- [PROBLEM TO SOLVE] Transcribe each record word for word. Skip the images.

(Data items)
- - - - -

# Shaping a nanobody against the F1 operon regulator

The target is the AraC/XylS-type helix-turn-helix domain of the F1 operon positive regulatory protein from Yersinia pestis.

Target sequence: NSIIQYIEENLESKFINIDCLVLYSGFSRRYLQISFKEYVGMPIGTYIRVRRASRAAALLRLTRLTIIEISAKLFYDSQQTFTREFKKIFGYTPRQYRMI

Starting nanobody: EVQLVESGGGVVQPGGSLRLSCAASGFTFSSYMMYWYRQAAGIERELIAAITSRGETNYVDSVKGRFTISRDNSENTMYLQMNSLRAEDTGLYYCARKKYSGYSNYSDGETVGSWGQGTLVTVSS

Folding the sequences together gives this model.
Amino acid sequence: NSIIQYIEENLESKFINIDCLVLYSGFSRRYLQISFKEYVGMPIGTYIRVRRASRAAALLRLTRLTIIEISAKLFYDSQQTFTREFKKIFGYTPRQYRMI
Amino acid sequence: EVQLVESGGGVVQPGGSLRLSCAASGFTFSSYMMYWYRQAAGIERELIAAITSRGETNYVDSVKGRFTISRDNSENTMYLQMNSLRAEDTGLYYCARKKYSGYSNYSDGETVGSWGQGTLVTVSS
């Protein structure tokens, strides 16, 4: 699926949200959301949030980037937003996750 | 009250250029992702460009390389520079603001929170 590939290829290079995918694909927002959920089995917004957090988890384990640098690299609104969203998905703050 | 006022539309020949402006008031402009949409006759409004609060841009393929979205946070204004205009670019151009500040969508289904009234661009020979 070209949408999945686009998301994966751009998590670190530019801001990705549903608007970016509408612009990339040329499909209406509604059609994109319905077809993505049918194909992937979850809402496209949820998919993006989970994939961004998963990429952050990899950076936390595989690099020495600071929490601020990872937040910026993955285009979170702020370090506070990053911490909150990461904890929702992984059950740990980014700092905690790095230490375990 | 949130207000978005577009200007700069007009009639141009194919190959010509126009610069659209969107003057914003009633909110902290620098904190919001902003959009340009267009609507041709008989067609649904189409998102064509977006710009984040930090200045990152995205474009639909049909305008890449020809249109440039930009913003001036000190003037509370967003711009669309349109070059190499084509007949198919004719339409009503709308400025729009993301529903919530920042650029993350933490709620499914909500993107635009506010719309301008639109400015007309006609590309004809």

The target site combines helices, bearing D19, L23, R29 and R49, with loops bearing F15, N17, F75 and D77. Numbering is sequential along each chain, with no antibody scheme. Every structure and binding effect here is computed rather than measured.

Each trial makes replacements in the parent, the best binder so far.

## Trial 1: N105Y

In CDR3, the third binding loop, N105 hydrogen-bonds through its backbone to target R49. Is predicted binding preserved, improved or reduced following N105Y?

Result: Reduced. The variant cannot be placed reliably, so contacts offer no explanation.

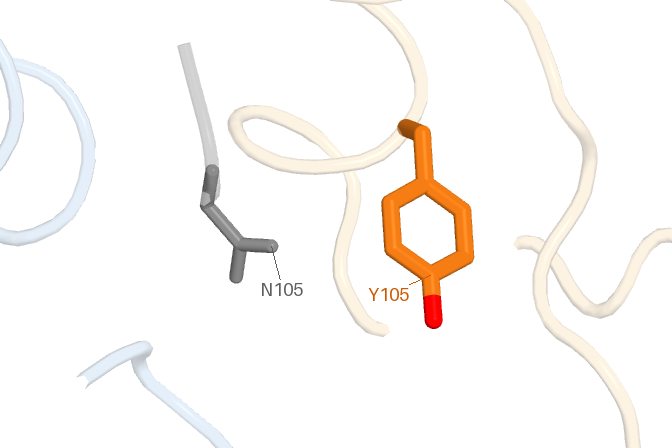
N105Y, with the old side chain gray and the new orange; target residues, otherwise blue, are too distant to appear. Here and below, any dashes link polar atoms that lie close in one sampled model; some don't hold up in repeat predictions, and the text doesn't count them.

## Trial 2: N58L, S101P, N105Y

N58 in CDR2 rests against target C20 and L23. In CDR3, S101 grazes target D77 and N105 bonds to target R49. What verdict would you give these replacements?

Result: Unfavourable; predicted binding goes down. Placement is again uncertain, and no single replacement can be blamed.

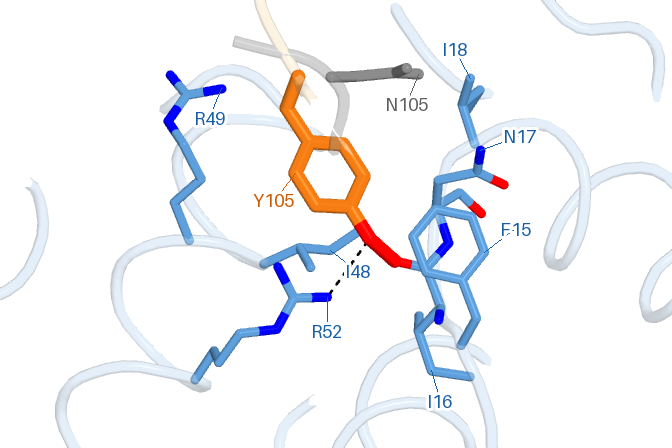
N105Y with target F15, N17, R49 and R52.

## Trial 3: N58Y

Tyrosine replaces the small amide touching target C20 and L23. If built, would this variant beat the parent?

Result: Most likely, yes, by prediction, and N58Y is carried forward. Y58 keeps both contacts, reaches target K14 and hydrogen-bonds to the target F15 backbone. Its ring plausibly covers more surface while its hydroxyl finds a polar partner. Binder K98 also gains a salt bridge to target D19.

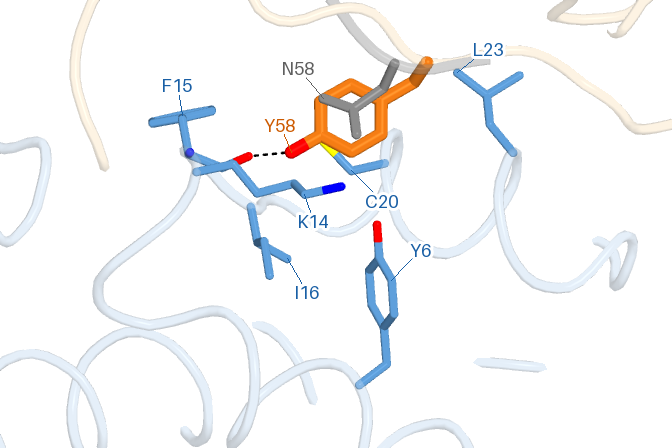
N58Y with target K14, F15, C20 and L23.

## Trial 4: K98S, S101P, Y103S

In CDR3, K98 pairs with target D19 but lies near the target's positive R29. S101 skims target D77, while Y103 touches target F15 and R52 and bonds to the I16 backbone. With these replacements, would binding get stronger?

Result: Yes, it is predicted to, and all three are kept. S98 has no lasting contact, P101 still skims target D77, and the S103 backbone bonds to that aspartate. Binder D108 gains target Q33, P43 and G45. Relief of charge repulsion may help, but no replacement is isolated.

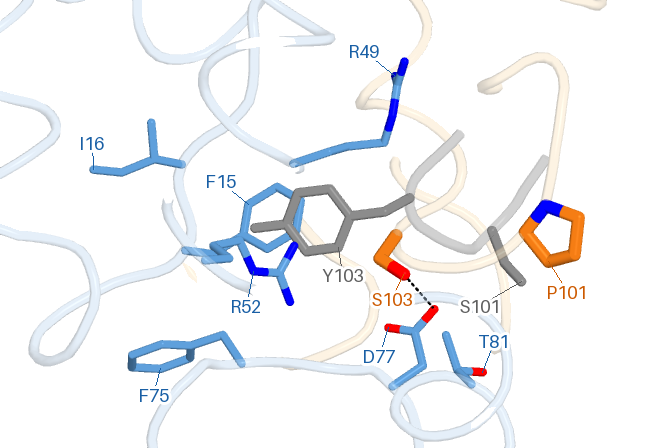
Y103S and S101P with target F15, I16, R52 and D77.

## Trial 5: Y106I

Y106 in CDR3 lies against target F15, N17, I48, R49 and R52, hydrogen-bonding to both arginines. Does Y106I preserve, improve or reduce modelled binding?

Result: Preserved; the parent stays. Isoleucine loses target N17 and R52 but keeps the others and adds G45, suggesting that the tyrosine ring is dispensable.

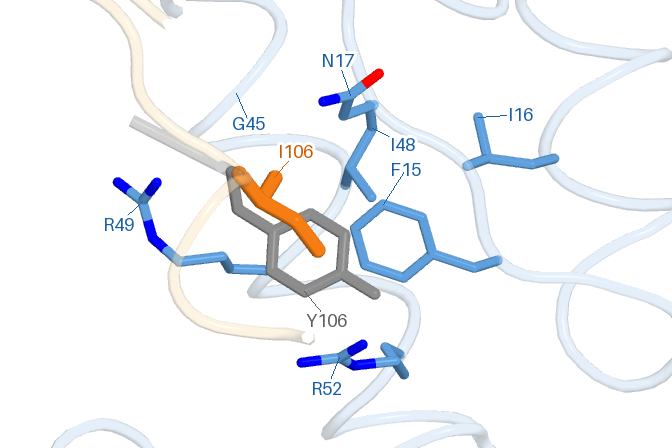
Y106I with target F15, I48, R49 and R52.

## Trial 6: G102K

- - - - -

- [ANSWER BOX]
# Shaping a nanobody against the F1 operon regulator

The target is the AraC/XylS-type helix-turn-helix domain of the F1 operon positive regulatory protein from Yersinia pestis.

Target sequence: NSIIQYIEENLESKFINIDCLVLYSGFSRRYLQISFKEYVGMPIGTYIRVRRASRAAALLRLTRLTIIEISAKLFYDSQQTFTREFKKIFGYTPRQYRMI

Starting nanobody: EVQLVESGGGVVQPGGSLRLSCAASGFTFSSYMMYWYRQAAGIERELIAAITSRGETNYVDSVKGRFTISRDNSENTMYLQMNSLRAEDTGLYYCARKKYSGYSNYSDGETVGSWGQGTLVTVSS

Folding the sequences together gives this model.
Amino acid sequence: NSIIQYIEENLESKFINIDCLVLYSGFSRRYLQISFKEYVGMPIGTYIRVRRASRAAALLRLTRLTIIEISAKLFYDSQQTFTREFKKIFGYTPRQYRMI
Amino acid sequence: EVQLVESGGGVVQPGGSLRLSCAASGFTFSSYMMYWYRQAAGIERELIAAITSRGETNYVDSVKGRFTISRDNSENTMYLQMNSLRAEDTGLYYCARKKYSGYSNYSDGETVGSWGQGTLVTVSS
């Protein structure tokens, strides 16, 4: 699926949200959301949030980037937003996750 | 009250250029992702460009390389520079603001929170 590939290829290079995918694909927002959920089995917004957090988890384990640098690299609104969203998905703050 | 006022539309020949402006008031402009949409006759409004609060841009393929979205946070204004205009670019151009500040969508289904009234661009020979 070209949408999945686009998301994966751009998590670190530019801001990705549903608007970016509408612009990339040329499909209406509604059609994109319905077809993505049918194909992937979850809402496209949820998919993006989970994939961004998963990429952050990899950076936390595989690099020495600071929490601020990872937040910026993955285009979170702020370090506070990053911490909150990461904890929702992984059950740990980014700092905690790095230490375990 | 949130207000978005577009200007700069007009009639141009194919190959010509126009610069659209969107003057914003009633909110902290620098904190919001902003959009340009267009609507041709008989067609649904189409998102064509977006710009984040930090200045990152995205474009639909049909305008890449020809249109440039930009913003001036000190003037509370967003711009669309349109070059190499084509007949198919004719339409009503709308400025729009993301529903919530920042650029993350933490709620499914909500993107635009506010719309301008639109400015007309006609590309004809």

The target site combines helices, bearing D19, L23, R29 and R49, with loops bearing F15, N17, F75 and D77. Numbering is sequential along each chain, with no antibody scheme. Every structure and binding effect here is computed rather than measured.

Each trial makes replacements in the parent, the best binder so far.

## Trial 1: N105Y

In CDR3, the third binding loop, N105 hydrogen-bonds through its backbone to target R49. Is predicted binding preserved, improved or reduced following N105Y?

Result: Reduced. The variant cannot be placed reliably, so contacts offer no explanation.

N105Y, with the old side chain gray and the new orange; target residues, otherwise blue, are too distant to appear. Here and below, any dashes link polar atoms that lie close in one sampled model; some don't hold up in repeat predictions, and the text doesn't count them.

## Trial 2: N58L, S101P, N105Y

N58 in CDR2 rests against target C20 and L23. In CDR3, S101 grazes target D77 and N105 bonds to target R49. What verdict would you give these replacements?

Result: Unfavourable; predicted binding goes down. Placement is again uncertain, and no single replacement can be blamed.

N105Y with target F15, N17, R49 and R52.

## Trial 3: N58Y

Tyrosine replaces the small amide touching target C20 and L23. If built, would this variant beat the parent?

Result: Most likely, yes, by prediction, and N58Y is carried forward. Y58 keeps both contacts, reaches target K14 and hydrogen-bonds to the target F15 backbone. Its ring plausibly covers more surface while its hydroxyl finds a polar partner. Binder K98 also gains a salt bridge to target D19.

N58Y with target K14, F15, C20 and L23.

## Trial 4: K98S, S101P, Y103S

In CDR3, K98 pairs with target D19 but lies near the target's positive R29. S101 skims target D77, while Y103 touches target F15 and R52 and bonds to the I16 backbone. With these replacements, would binding get stronger?

Result: Yes, it is predicted to, and all three are kept. S98 has no lasting contact, P101 still skims target D77, and the S103 backbone bonds to that aspartate. Binder D108 gains target Q33, P43 and G45. Relief of charge repulsion may help, but no replacement is isolated.

Y103S and S101P with target F15, I16, R52 and D77.

## Trial 5: Y106I

Y106 in CDR3 lies against target F15, N17, I48, R49 and R52, hydrogen-bonding to both arginines. Does Y106I preserve, improve or reduce modelled binding?

Result: Preserved; the parent stays. Isoleucine loses target N17 and R52 but keeps the others and adds G45, suggesting that the tyrosine ring is dispensable.

Y106I with target F15, I48, R49 and R52.

## Trial 6: G102K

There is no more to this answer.